Chain multiple enhancements:
# Step 1: Upscale
upscale_response = requests.post(
    "https://api.tensorone.ai/v2/ai/image-upscale",
    json={
        "imageUrl": "https://example.com/image.jpg",
        "upscaleFactor": 2,
        "model": "real-esrgan"
    }
)

upscale_id = upscale_response.json()['upscaleId']

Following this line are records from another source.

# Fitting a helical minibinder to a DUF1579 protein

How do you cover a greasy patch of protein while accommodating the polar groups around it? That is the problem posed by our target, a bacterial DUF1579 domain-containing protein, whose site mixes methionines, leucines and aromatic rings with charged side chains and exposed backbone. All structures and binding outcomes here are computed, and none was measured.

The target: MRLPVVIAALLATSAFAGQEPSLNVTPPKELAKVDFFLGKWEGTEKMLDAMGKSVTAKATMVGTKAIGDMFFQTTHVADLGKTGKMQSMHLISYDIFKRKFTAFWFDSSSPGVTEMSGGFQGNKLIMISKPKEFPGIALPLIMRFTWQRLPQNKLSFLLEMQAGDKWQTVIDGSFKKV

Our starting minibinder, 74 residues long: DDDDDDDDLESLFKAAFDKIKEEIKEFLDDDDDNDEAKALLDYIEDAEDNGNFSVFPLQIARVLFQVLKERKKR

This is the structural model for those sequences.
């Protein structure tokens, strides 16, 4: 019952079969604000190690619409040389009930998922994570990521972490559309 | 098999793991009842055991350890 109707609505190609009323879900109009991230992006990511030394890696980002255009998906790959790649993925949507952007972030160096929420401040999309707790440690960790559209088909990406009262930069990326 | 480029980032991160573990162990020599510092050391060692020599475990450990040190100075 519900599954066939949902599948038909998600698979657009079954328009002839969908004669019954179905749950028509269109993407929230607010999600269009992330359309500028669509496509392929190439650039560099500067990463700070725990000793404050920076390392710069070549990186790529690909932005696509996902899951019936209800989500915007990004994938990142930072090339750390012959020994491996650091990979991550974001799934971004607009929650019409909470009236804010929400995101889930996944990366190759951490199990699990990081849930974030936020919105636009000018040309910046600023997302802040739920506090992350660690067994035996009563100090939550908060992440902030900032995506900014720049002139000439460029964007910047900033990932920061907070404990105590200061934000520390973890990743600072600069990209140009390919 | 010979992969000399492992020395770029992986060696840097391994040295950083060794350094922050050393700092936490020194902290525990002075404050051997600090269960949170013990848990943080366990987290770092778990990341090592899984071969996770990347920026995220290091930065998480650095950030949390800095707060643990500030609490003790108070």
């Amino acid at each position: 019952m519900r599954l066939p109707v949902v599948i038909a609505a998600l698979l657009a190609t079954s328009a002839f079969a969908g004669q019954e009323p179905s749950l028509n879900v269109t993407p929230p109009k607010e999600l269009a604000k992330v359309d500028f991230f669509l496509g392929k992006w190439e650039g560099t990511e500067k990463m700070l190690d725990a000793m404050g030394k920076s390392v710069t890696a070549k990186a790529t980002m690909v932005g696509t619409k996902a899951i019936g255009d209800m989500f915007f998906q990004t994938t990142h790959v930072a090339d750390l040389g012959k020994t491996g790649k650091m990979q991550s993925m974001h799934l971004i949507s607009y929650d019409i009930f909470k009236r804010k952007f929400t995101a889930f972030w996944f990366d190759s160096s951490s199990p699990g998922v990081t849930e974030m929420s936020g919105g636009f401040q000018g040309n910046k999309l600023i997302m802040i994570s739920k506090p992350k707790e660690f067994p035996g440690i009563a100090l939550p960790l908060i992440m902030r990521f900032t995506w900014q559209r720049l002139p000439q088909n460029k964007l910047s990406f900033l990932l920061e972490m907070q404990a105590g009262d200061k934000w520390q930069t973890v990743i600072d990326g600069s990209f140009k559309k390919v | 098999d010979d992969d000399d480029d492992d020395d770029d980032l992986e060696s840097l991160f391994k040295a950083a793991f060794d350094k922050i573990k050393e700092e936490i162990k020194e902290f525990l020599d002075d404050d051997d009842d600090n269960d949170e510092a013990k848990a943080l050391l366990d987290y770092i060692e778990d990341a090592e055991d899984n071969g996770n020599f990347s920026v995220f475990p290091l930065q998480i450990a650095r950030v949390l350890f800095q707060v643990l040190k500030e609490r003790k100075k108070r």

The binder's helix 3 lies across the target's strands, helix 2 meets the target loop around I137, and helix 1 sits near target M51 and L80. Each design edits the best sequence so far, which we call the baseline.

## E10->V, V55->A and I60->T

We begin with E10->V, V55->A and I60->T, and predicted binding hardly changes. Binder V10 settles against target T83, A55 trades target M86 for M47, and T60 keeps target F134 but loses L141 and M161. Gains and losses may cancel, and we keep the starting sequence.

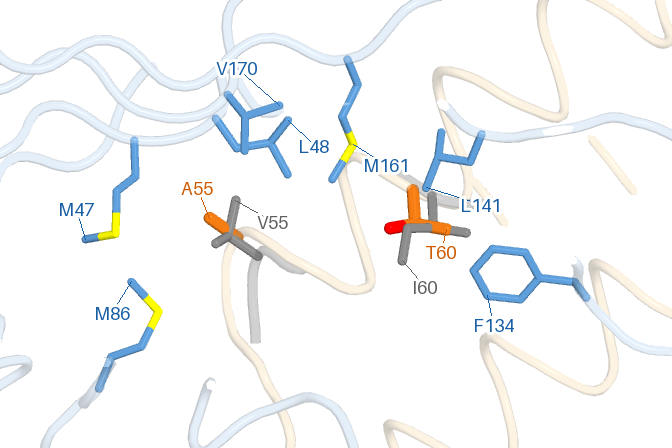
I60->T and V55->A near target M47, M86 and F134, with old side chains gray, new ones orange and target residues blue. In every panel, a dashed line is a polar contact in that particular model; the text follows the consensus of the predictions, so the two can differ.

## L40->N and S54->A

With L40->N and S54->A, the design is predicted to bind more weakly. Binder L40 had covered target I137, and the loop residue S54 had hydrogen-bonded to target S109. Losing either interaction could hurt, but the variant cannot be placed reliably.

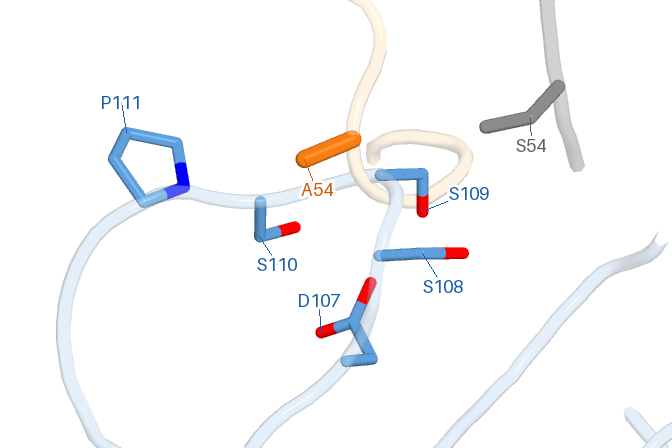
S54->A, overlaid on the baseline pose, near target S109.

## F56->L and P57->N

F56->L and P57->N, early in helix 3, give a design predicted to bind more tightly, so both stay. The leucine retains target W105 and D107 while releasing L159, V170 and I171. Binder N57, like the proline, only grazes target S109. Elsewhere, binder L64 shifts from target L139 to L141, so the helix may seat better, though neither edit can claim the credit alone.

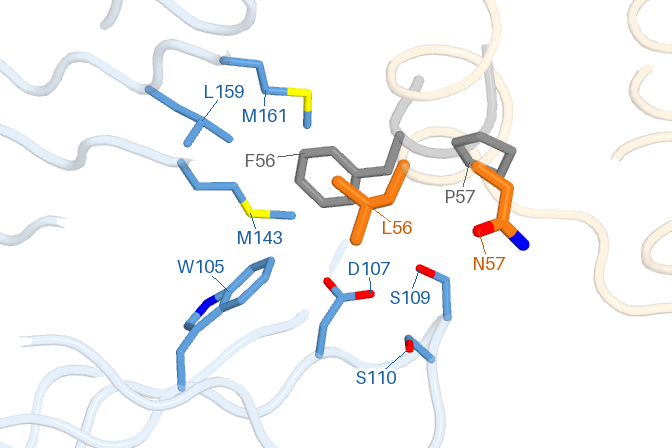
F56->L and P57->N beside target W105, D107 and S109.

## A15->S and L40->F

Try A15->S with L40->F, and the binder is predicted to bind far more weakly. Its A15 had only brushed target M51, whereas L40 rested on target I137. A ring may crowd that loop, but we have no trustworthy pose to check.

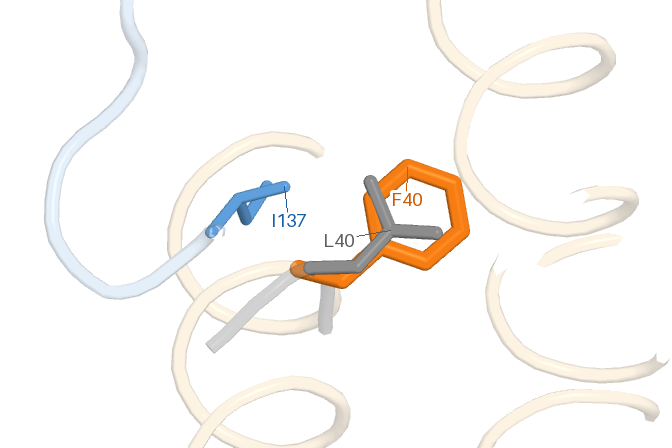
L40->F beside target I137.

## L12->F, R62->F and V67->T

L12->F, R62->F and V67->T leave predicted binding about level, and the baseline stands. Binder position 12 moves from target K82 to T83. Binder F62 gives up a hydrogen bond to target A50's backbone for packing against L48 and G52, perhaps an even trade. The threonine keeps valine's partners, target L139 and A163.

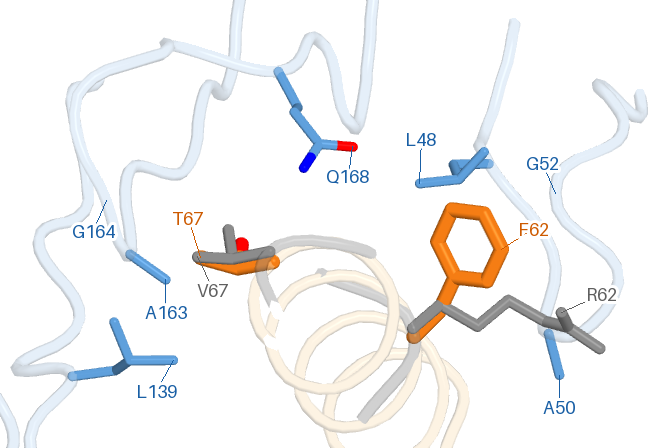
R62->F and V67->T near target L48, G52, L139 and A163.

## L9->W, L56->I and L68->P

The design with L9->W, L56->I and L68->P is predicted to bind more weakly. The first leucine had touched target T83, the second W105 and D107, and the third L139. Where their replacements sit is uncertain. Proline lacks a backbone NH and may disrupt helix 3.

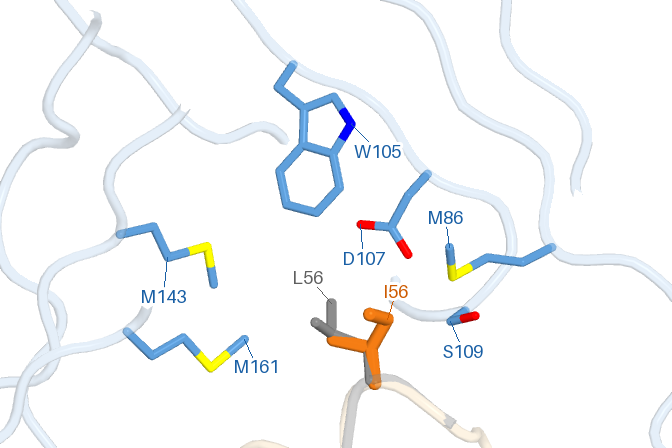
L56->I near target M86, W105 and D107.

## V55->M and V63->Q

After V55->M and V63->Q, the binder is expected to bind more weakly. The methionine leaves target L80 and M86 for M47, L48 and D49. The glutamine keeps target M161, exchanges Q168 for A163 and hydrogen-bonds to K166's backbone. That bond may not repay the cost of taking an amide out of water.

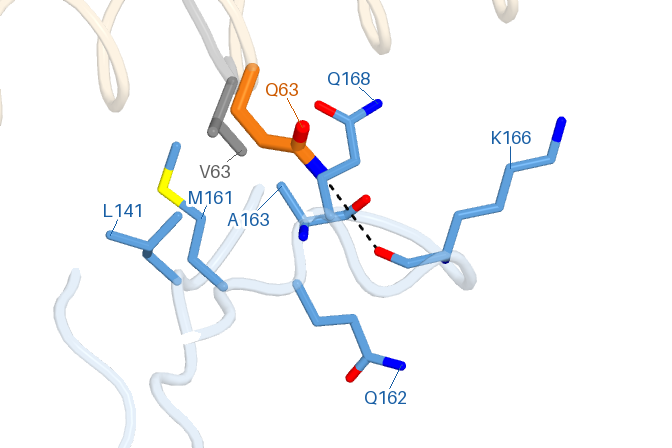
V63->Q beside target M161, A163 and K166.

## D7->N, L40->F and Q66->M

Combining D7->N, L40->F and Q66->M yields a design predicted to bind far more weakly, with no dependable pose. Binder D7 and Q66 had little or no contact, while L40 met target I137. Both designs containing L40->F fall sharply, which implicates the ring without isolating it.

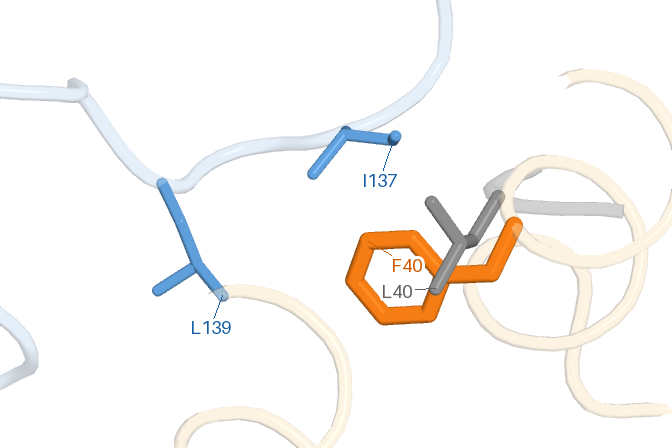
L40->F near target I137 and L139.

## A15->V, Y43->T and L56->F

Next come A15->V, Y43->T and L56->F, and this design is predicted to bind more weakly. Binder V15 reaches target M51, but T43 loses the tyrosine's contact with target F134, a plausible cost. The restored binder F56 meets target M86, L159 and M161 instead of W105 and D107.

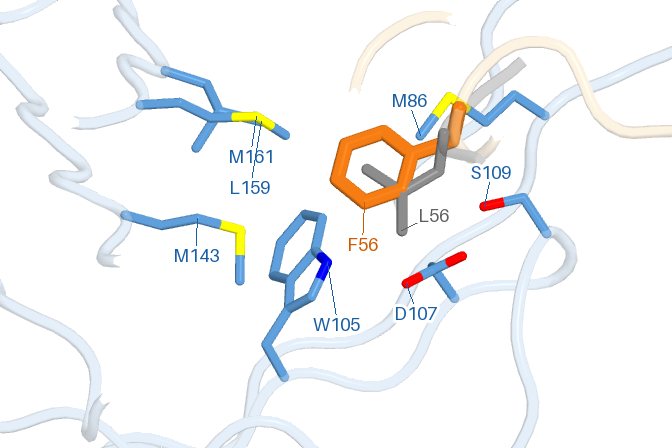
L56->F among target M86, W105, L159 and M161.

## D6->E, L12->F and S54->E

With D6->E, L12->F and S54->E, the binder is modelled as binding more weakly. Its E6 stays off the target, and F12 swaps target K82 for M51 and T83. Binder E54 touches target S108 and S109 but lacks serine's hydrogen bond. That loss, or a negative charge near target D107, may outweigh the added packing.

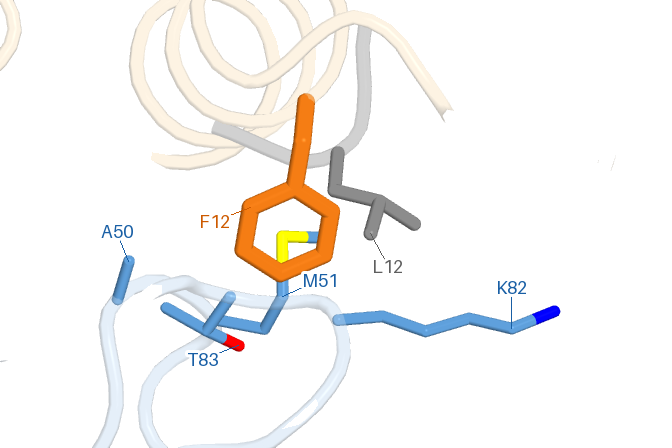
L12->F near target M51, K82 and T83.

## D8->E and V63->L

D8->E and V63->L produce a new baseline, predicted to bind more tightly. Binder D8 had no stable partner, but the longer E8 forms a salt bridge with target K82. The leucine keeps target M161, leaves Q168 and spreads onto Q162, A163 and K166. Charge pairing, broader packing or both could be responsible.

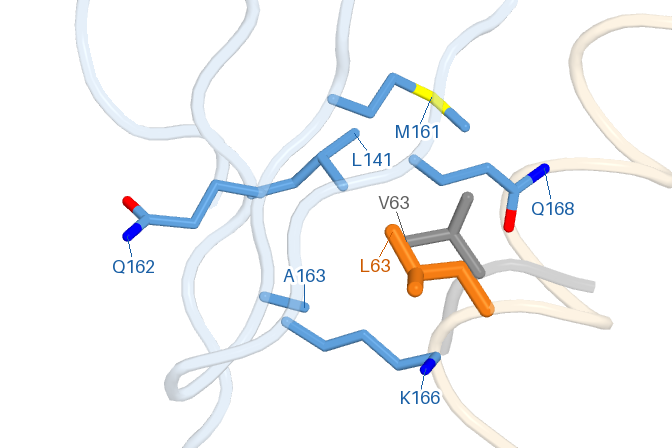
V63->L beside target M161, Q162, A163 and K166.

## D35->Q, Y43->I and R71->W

# Wait for completion, then enhance further
# ... wait for completion ...

# Step 2: Apply additional enhancement
enhance_response = requests.post(
    "https://api.tensorone.ai/v2/ai/image-enhance",
    json={
        "imageUrl": completed_upscale['upscaledImage']['url'],
        "enhanceType": "detail_boost",
        "strength": 0.7
    }
)

Face-Specific Enhancement

Enhanced processing for portraits:
face_enhance_response = requests.post(
    "https://api.tensorone.ai/v2/ai/image-upscale",
    json={
        "imageUrl": "https://example.com/portrait.jpg",
        "upscaleFactor": 4,
        "model": "real-esrgan",
        "enhanceMode": "face_enhance",
        "faceEnhancement": {
            "enabled": True,
            "skinSmoothing": 0.3,
            "eyeSharpening": 0.8,
            "detailPreservation": 0.9
        }
    }
)

Supported Image Formats

Input Formats

  • JPEG/JPG: Universal support, good for photos
  • PNG: Transparency preserved, good for graphics
  • WebP: Modern format with good compression
  • BMP: Basic bitmap format
  • TIFF: High-quality format support

Output Formats

  • PNG: Best quality, supports transparency
  • JPEG: Smaller file size, good for photos
  • WebP: Modern format with excellent compression

Limitations and Guidelines

File Size Limits

  • Maximum input size: 50MB per image
  • Maximum resolution: 16K x 16K pixels for input
  • Processing time: Varies by size and upscale factor

Best Practices

  • Choose the right model: Real-ESRGAN for photos, Waifu2x for anime
  • Start with 2x upscaling: Test before going to 4x or 8x
  • Consider file size: Higher upscale factors create much larger files
  • Format selection: Use PNG for quality, JPEG for smaller files
  • Noise reduction: Adjust based on input image quality

Pricing

  • 2x Upscaling: $0.05 per megapixel of output
  • 4x Upscaling: $0.10 per megapixel of output
  • 8x Upscaling: $0.20 per megapixel of output
  • Face Enhancement: Additional $0.02 per face detected
  • Batch Processing: 10% discount for 10+ images
Processing time depends on image size and upscale factor. Typical times: 2x (10-30s), 4x (30-90s), 8x (60-180s).
Very large upscale factors (8x) can create files over 100MB. Consider your storage and bandwidth requirements when choosing upscale factors.